▶ [Material for the task]:
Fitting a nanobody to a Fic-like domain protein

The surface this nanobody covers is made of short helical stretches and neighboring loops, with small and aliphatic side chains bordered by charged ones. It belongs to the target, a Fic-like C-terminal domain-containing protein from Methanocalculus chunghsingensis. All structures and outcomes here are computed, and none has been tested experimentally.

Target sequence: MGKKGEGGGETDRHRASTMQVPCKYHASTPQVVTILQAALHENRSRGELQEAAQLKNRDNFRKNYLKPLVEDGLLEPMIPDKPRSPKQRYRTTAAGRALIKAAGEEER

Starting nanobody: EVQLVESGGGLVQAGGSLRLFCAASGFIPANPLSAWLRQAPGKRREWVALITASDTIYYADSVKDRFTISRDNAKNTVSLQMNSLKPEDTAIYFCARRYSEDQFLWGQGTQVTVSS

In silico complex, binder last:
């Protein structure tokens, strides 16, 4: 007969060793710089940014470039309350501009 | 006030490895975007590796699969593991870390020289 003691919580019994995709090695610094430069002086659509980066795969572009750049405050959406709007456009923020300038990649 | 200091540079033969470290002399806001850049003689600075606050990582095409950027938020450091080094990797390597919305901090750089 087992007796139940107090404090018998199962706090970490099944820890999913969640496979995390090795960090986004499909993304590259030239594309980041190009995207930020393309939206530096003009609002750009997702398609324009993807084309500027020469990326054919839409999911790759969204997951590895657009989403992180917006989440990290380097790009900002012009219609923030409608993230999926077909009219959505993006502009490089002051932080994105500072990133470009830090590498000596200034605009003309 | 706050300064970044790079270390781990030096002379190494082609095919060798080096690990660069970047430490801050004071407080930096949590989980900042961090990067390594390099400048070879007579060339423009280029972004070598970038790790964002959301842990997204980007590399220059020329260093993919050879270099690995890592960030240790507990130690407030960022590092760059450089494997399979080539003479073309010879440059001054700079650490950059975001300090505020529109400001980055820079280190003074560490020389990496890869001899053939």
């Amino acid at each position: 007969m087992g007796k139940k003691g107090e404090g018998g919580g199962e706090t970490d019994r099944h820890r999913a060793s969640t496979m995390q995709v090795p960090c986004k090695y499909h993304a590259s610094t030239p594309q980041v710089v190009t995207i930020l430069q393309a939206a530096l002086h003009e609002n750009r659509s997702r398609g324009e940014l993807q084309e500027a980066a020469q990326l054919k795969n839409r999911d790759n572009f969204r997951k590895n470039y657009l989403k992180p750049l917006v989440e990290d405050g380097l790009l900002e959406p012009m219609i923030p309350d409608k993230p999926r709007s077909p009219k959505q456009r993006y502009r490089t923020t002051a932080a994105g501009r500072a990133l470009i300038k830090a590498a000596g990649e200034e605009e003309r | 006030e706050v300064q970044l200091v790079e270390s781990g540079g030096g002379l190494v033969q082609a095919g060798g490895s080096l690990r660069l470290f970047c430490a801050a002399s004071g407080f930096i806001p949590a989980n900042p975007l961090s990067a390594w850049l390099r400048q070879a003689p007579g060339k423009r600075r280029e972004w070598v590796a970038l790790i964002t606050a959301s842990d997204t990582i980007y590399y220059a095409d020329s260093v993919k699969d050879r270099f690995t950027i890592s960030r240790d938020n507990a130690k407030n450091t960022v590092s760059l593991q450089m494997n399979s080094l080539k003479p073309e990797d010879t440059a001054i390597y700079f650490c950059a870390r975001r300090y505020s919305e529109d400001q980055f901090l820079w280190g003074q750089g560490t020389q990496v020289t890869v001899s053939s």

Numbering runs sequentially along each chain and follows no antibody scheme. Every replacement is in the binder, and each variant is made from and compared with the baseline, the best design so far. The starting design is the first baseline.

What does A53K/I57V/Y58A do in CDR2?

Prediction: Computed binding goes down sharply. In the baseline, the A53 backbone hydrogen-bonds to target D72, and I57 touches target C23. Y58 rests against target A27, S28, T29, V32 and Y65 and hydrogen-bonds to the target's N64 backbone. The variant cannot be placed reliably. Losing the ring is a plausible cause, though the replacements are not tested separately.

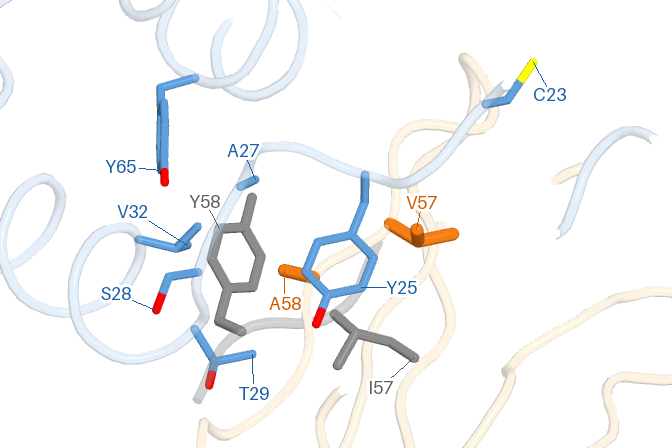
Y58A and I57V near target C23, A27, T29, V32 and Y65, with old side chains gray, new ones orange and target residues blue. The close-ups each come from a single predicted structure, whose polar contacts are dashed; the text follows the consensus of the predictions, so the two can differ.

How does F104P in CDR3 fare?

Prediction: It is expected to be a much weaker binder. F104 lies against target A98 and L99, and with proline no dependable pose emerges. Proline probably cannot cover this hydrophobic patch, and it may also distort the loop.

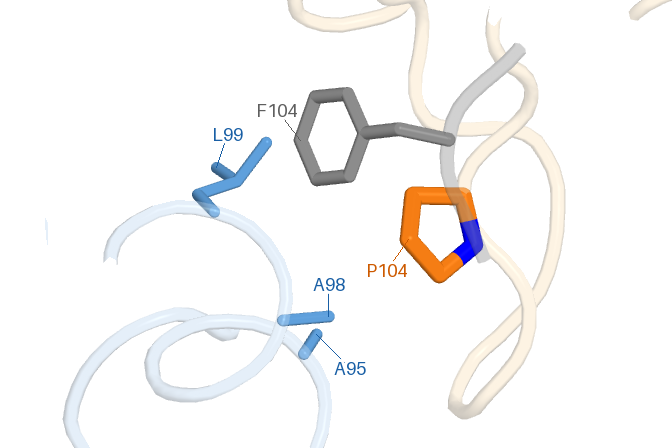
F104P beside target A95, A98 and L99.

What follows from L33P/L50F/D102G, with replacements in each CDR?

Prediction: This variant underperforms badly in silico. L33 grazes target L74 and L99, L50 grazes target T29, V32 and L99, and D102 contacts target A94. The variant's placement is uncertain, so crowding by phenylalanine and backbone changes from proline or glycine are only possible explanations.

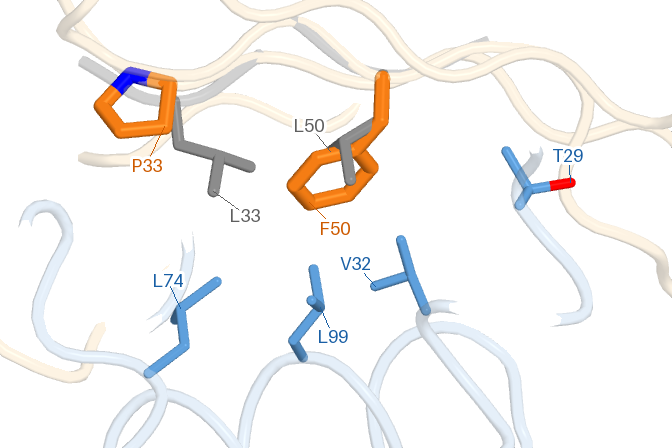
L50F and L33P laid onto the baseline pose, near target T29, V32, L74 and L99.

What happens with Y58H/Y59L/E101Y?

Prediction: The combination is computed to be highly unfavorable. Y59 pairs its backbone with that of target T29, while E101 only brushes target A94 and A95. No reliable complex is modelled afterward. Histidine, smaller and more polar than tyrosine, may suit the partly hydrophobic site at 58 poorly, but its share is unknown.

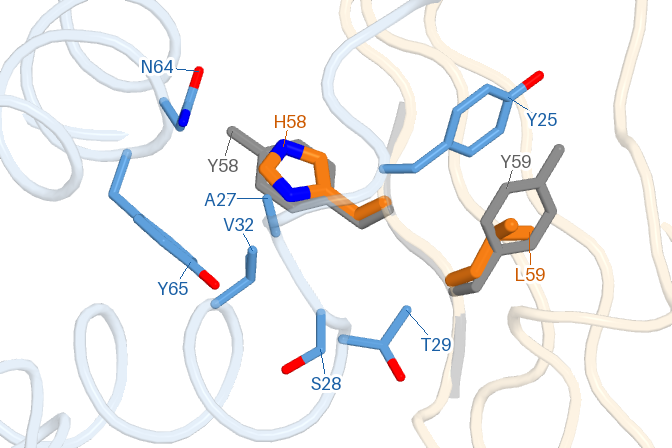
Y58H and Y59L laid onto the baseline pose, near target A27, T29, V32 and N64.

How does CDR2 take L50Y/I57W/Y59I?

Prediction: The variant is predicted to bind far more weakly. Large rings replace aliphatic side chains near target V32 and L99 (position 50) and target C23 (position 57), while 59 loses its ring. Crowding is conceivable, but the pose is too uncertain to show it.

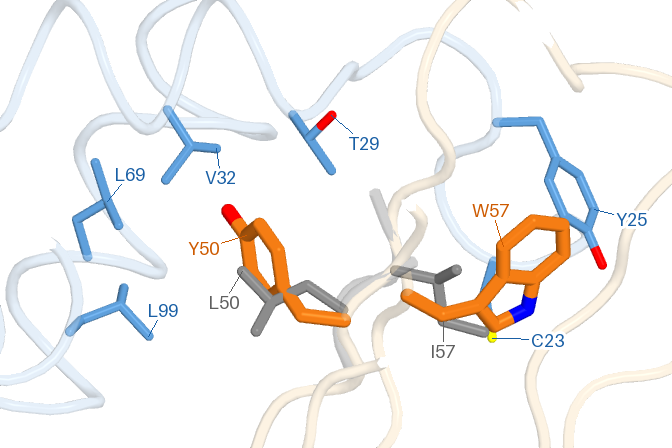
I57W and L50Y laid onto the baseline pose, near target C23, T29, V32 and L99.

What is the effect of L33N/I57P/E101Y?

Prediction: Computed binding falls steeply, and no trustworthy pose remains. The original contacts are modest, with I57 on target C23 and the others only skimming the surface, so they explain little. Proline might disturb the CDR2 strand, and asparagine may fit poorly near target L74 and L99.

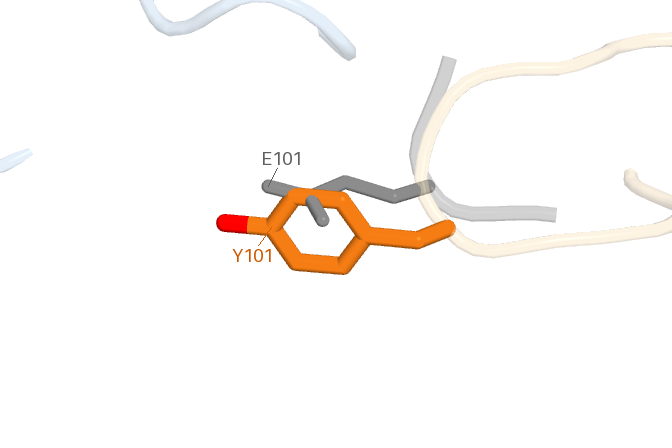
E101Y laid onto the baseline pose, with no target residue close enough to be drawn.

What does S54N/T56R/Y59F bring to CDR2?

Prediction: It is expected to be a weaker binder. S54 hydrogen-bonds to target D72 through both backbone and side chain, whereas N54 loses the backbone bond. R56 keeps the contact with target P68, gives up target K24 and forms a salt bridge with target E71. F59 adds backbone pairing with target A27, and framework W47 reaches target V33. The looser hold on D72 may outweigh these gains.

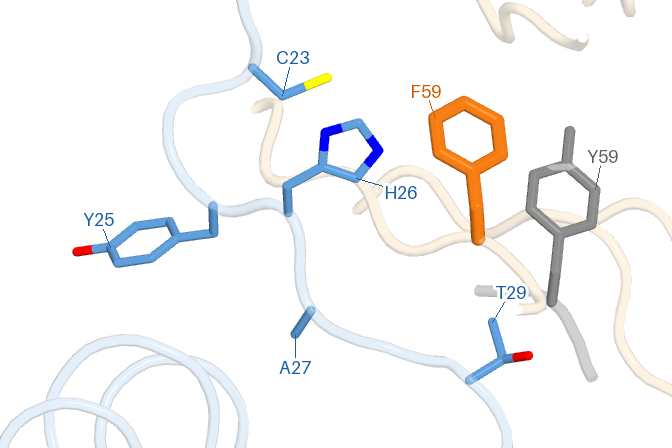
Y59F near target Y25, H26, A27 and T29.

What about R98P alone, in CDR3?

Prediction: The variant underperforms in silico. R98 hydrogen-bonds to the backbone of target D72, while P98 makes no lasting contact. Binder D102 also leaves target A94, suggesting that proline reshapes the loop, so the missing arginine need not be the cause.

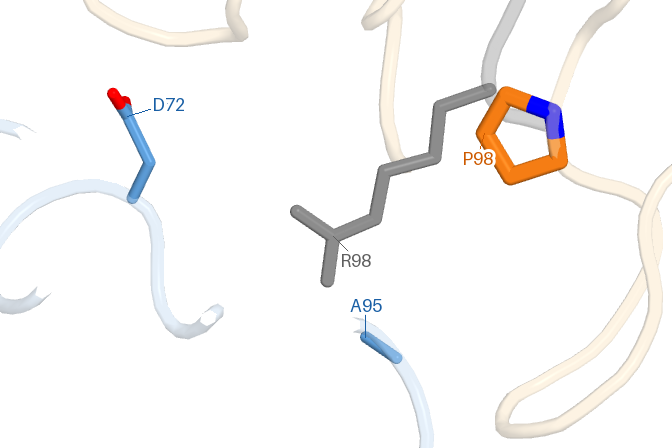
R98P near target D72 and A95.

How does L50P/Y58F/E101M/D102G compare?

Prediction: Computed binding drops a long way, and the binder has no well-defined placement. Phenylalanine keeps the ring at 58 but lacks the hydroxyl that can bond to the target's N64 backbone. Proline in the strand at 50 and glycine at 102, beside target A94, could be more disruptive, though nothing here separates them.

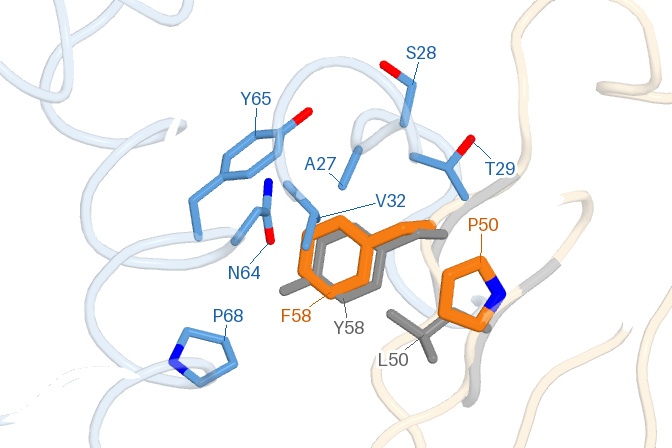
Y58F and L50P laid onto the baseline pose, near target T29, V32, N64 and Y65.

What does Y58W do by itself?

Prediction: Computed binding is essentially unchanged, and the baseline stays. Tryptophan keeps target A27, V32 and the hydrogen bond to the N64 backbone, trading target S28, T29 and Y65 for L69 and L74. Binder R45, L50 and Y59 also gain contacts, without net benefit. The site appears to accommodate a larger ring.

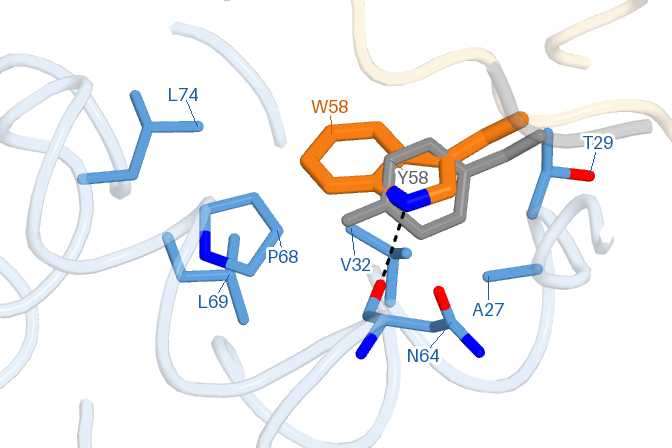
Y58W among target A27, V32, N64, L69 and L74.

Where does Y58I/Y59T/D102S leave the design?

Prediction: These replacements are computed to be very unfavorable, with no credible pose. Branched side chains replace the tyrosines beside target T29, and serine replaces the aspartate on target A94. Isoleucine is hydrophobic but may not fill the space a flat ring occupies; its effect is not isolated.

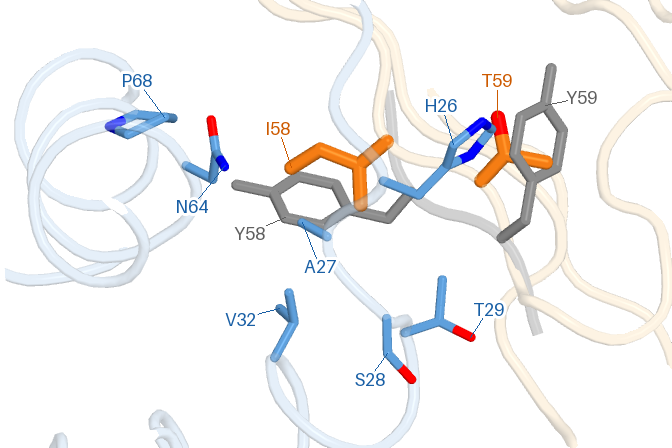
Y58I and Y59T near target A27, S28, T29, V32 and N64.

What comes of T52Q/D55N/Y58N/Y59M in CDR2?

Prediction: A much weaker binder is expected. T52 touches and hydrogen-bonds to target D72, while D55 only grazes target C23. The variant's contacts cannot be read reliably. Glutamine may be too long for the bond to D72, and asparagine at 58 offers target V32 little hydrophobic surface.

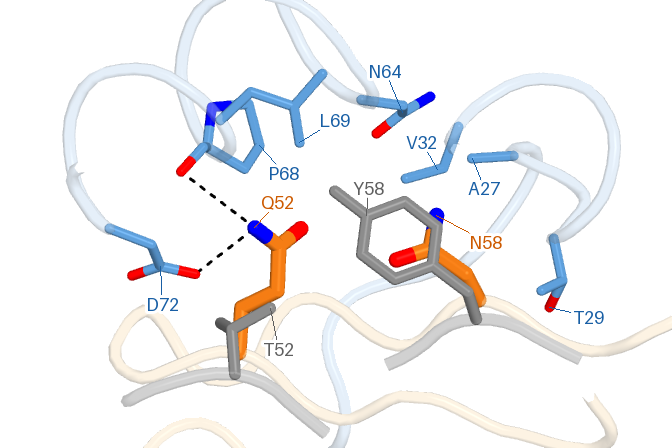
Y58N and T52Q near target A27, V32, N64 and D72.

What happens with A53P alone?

▶ [Exercise]:
When a line of the material holds "happens", count it once, and then give the final number alone.

▶ [Task response]:
2